Was viele Fluggesellschaften Kunden kostet, bedeutet für ein junges Wiener Start-up richtigen Aufwind: das neue Umweltbewusstsein um Greta Thunberg und die Fridays For Future-Bewegung hat zum Phänomen des "Flightshaming" geführt. Das Resultat: auch wenn sich mehr Menschen denn je das Reisen per Flugzeug leisten können, entscheiden sich immer mehr (besonders junge) Reisende dagegen – der Umwelt zuliebe.

Weil die junge Generation aber auch so reisefreudig wie nie ist, sind Alternativen gefragt, und dass diese nicht immer so einfach zu finden und zu organisieren sind, macht sich ein junges Start-up aus Niederösterreich nun zu Nutze. Das Stichwort "Flightshaming" war auch für Elias Bohun ein Thema – und brachte ihn schließlich auf eine vielversprechende Geschäftsidee. Gemeinsam mit seinem Vater gründete der 19-jährige das Start-up "Traivelling", mit dem sie auch für Fernreisen ein bislang nicht vorhandenes Zugreise-Angebot schaffen. Nach der Wahl zur "Besten Geschäftsidee 2019" durch die 120-Sekunden-Initiative von meinbezirk.at sowie Berichterstattungen in Der Standard, Heute, dem Brutkasten und zuletzt auch dem Business Insider bekommt das Jungunternehmen noch mehr Aufwind – allein nach der Erstberichtstattung im Standard habe er mehr als 2.000 Anfragen erhalten, erzählt Bohun.

Asien-Express statt Orient-Express

Die zündende Idee zu "Traivelling" kam Bohun mit der Planung seiner Maturareise. Es sollte nach Vietnam gehen, der Flug für ihn und seine Freundin war bereits lange im Voraus gebucht – doch dann stornierte der heute 19-Jährige, der selbst als Klimaaktivist aktiv ist – "Aus Flugscham", erklärt er. Der neue Plan: Er wollte mit dem Zug fahren. Ein nur mit erheblichem Aufwand ermöglichbares Unterfangen, wie sich herausstellte: Bohun musste sich etwa mehrfach Tickets für Anschlusszüge von Personen in Hotels hinterlegen lassen, die er über das Internet kennengelernt hatte – anders wäre es nicht möglich gewesen.
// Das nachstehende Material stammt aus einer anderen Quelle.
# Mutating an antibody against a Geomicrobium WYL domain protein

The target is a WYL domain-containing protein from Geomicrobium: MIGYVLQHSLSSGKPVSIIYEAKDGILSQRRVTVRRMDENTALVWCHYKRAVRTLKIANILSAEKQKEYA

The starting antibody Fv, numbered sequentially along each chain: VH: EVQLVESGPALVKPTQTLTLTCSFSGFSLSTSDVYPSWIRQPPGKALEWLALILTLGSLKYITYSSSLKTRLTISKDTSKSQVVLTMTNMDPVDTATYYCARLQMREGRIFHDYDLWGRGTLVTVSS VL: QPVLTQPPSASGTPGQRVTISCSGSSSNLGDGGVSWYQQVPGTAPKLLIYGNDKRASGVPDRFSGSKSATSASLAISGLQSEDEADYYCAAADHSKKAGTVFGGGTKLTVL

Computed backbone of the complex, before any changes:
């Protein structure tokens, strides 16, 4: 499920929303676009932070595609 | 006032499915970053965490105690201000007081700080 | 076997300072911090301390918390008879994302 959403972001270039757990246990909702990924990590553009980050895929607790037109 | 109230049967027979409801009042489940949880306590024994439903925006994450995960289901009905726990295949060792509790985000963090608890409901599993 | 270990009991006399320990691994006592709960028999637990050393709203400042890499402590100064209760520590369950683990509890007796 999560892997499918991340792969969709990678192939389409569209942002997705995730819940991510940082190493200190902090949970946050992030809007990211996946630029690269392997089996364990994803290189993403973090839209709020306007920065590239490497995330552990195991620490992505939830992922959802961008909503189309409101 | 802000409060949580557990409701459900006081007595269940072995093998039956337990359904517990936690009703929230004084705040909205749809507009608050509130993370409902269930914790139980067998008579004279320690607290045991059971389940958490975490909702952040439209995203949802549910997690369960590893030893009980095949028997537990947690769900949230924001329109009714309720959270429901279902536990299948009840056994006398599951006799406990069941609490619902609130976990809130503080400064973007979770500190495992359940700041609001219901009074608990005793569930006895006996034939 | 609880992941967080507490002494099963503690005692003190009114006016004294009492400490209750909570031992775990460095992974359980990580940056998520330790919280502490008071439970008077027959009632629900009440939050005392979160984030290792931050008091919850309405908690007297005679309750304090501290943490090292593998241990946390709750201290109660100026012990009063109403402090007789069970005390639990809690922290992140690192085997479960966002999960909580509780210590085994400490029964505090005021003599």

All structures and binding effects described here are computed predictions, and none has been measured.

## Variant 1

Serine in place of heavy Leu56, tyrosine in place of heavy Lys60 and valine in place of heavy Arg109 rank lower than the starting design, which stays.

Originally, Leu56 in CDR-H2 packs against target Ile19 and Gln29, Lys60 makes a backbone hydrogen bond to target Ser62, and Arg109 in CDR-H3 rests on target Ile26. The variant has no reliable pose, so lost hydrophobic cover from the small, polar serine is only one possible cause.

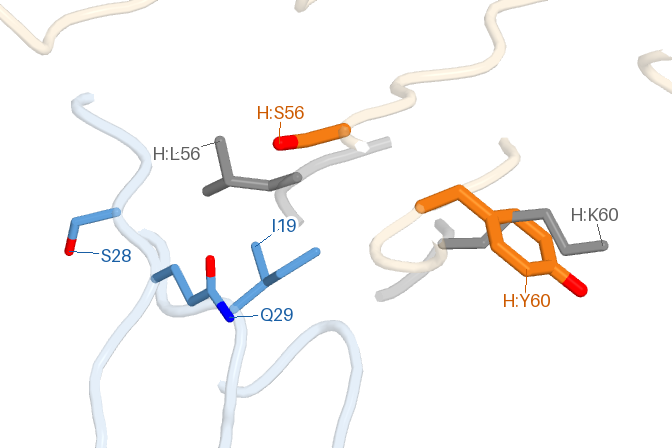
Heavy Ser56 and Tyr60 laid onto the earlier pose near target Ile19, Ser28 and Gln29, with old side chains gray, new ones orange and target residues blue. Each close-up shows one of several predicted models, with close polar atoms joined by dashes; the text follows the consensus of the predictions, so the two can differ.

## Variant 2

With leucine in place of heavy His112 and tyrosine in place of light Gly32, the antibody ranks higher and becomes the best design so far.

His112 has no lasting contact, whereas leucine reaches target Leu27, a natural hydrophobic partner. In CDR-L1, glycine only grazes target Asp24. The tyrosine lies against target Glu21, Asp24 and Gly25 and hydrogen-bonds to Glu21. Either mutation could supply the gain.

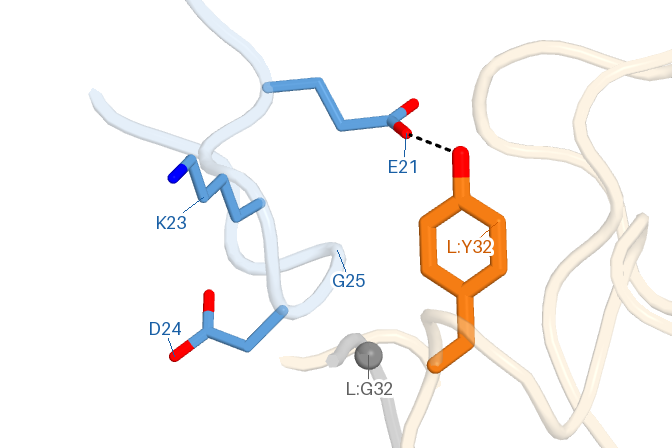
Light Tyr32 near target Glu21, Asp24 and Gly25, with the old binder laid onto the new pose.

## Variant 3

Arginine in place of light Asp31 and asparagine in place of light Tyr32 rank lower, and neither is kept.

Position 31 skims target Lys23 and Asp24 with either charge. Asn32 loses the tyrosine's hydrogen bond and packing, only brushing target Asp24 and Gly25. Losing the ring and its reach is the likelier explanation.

Ein Planungsaufwand der drei Monate dauerte und "anspruchsvoller als die gesamte Matura" gewesen sei, erinnert sich Bohun.

Traivelling wurde Ende 2019 schließlich Wirklichkeit und ist nun ein "klimafreundliches Reisebüro, das weltweit Zugreisen individuell buchen kann", wie Elias Bohun zusammenfasst. Damit schließt das Start-up tatsächlich eine bis dato nicht dagewesene Lücke. Aktuell kümmert sich Traivelling ausschließlich um Zugvernbindungen, ob Zusatzservices wie die Buchung von beispielsweise Unterkünften in Zukunft dazukommen sollen, steht vorerst noch in den Sternen, ist aber laut Bohun aktuell auch nicht notwendig, da dies im Gegensatz zur Zugverbindung kein Problem darstellt.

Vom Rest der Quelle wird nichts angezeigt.